» What to produce: Go through the entries and copy every line that has the string "thioester" in it.
** Opening Extracted information block **
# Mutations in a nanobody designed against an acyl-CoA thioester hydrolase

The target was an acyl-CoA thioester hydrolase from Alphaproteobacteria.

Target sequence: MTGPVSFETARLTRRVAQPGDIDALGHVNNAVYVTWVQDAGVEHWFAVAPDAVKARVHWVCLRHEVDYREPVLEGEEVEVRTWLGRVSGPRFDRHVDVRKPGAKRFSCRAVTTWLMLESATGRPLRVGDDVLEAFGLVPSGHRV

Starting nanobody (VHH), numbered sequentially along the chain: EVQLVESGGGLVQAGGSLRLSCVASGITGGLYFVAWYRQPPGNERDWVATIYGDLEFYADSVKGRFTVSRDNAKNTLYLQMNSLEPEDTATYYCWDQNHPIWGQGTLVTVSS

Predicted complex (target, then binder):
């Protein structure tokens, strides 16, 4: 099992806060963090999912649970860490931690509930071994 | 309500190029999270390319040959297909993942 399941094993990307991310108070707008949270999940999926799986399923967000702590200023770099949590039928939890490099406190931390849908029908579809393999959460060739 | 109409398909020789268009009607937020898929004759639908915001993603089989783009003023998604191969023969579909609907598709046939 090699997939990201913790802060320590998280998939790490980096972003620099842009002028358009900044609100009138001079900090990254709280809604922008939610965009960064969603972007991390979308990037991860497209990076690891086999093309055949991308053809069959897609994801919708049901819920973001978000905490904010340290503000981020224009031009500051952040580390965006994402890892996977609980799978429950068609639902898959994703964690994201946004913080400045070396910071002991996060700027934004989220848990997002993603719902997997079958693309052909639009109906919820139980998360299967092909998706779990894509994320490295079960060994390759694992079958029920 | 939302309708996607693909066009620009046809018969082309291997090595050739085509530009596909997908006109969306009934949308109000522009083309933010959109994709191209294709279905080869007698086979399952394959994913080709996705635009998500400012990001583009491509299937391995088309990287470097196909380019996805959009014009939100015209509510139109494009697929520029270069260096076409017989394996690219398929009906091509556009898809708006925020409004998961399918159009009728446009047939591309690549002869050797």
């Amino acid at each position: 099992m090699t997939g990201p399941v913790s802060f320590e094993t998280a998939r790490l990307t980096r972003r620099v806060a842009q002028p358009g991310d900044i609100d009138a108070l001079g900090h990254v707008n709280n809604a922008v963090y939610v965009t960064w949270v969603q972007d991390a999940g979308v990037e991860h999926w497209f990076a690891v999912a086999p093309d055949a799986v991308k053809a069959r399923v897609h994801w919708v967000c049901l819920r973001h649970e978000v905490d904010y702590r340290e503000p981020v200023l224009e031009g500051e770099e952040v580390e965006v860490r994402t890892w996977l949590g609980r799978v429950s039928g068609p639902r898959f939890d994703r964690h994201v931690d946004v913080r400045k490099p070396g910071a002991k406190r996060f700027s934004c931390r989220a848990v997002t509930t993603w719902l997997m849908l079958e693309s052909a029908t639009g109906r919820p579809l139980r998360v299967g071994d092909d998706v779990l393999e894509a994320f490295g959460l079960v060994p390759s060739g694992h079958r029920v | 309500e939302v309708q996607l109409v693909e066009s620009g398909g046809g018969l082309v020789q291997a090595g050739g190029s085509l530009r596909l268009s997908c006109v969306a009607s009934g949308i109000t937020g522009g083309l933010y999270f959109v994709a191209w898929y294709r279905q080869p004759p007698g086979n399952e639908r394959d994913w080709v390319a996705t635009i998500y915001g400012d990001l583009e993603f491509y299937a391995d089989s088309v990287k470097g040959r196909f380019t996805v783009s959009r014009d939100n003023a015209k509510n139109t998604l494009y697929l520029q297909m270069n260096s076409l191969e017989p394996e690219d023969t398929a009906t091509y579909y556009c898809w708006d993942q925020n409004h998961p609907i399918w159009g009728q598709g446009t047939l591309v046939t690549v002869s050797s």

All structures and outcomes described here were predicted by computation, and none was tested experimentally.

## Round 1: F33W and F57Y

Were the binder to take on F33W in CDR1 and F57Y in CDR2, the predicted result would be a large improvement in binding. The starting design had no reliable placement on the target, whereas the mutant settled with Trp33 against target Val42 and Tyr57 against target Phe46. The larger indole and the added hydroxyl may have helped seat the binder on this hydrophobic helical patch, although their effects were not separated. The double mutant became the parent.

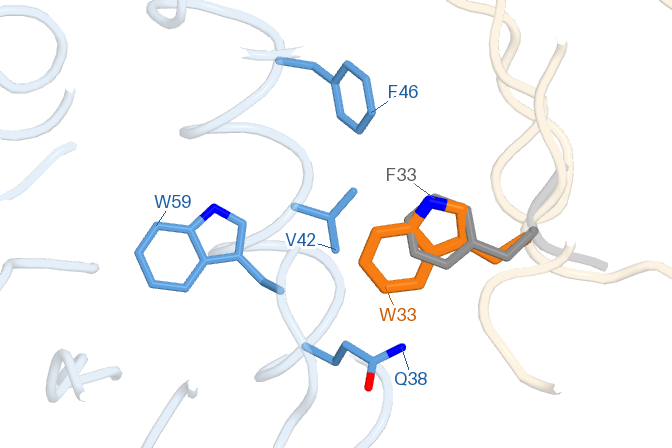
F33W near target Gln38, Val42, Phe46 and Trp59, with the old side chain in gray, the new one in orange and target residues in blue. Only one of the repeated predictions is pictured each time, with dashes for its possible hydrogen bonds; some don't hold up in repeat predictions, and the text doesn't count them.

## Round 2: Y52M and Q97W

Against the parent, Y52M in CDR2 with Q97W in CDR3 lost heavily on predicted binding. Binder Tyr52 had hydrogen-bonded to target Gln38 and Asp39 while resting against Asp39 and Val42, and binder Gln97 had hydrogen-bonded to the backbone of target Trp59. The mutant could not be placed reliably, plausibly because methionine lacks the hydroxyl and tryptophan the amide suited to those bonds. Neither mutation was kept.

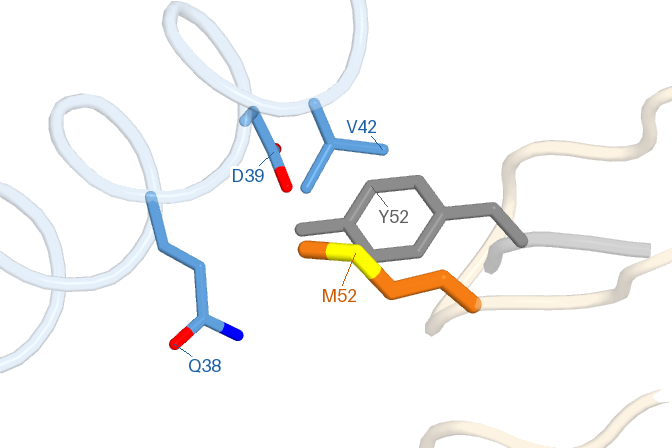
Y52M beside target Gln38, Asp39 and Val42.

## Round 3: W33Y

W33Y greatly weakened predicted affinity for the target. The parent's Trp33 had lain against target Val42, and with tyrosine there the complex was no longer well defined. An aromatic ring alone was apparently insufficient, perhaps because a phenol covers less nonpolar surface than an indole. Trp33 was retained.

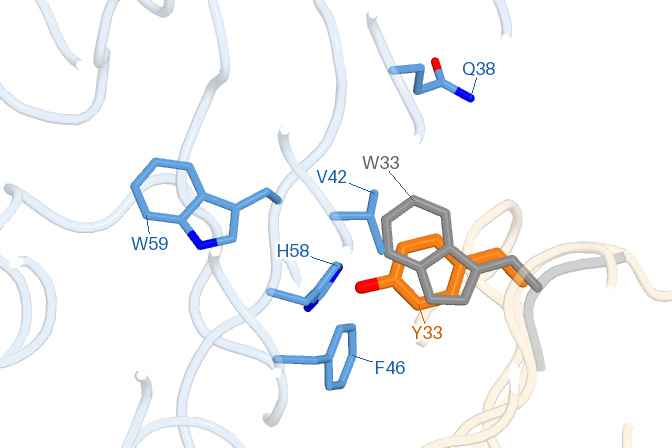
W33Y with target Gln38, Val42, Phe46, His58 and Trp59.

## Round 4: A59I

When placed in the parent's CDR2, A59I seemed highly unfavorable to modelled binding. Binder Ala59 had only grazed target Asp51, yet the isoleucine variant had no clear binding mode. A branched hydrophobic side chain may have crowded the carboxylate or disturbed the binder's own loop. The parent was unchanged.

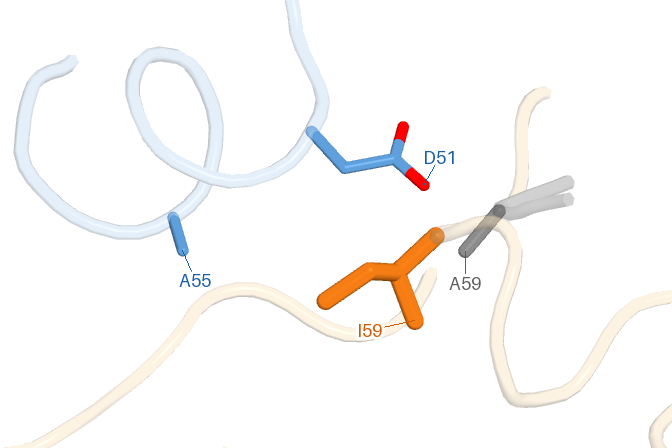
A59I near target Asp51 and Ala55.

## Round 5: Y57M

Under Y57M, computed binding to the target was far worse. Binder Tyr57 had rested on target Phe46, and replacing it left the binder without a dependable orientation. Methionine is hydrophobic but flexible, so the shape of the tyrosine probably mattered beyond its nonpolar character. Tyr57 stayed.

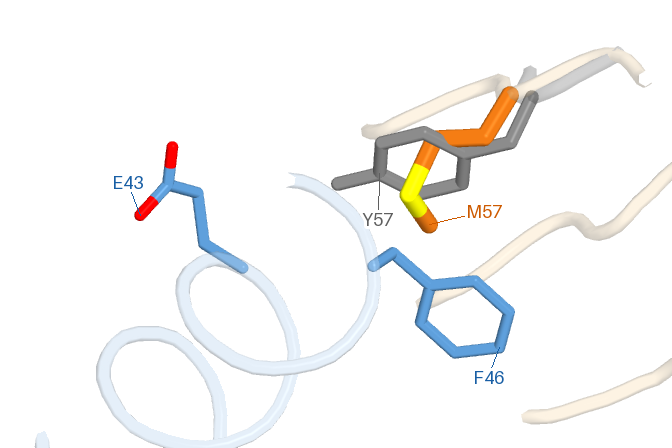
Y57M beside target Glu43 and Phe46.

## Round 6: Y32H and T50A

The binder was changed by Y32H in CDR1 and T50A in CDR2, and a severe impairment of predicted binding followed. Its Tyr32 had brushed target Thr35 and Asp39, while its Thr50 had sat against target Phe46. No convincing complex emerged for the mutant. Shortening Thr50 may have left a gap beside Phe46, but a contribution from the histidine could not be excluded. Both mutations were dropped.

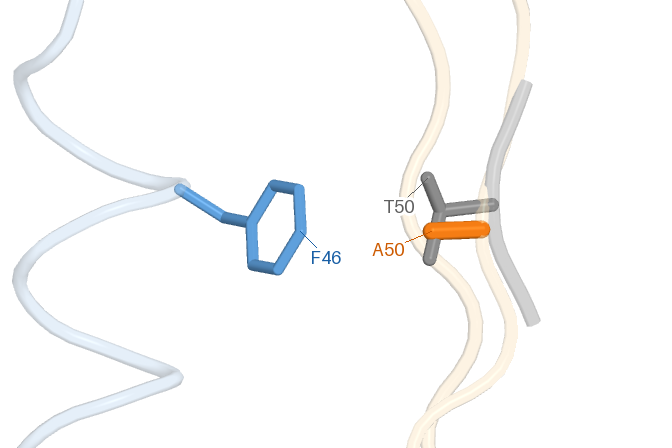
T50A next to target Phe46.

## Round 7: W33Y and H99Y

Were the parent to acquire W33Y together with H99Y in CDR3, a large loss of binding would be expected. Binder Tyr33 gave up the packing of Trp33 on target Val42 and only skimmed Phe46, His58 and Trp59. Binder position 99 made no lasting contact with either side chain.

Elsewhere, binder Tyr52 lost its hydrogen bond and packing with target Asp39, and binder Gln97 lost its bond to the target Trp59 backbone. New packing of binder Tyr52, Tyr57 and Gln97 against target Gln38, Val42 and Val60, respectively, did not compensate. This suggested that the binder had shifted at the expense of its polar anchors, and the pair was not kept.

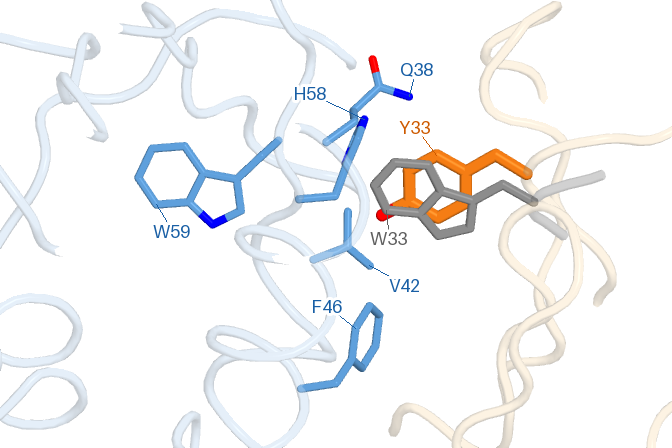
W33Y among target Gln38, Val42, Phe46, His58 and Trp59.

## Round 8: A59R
** Closing Extracted information block **
» Output for this task:
# Mutations in a nanobody designed against an acyl-CoA thioester hydrolase
The target was an acyl-CoA thioester hydrolase from Alphaproteobacteria.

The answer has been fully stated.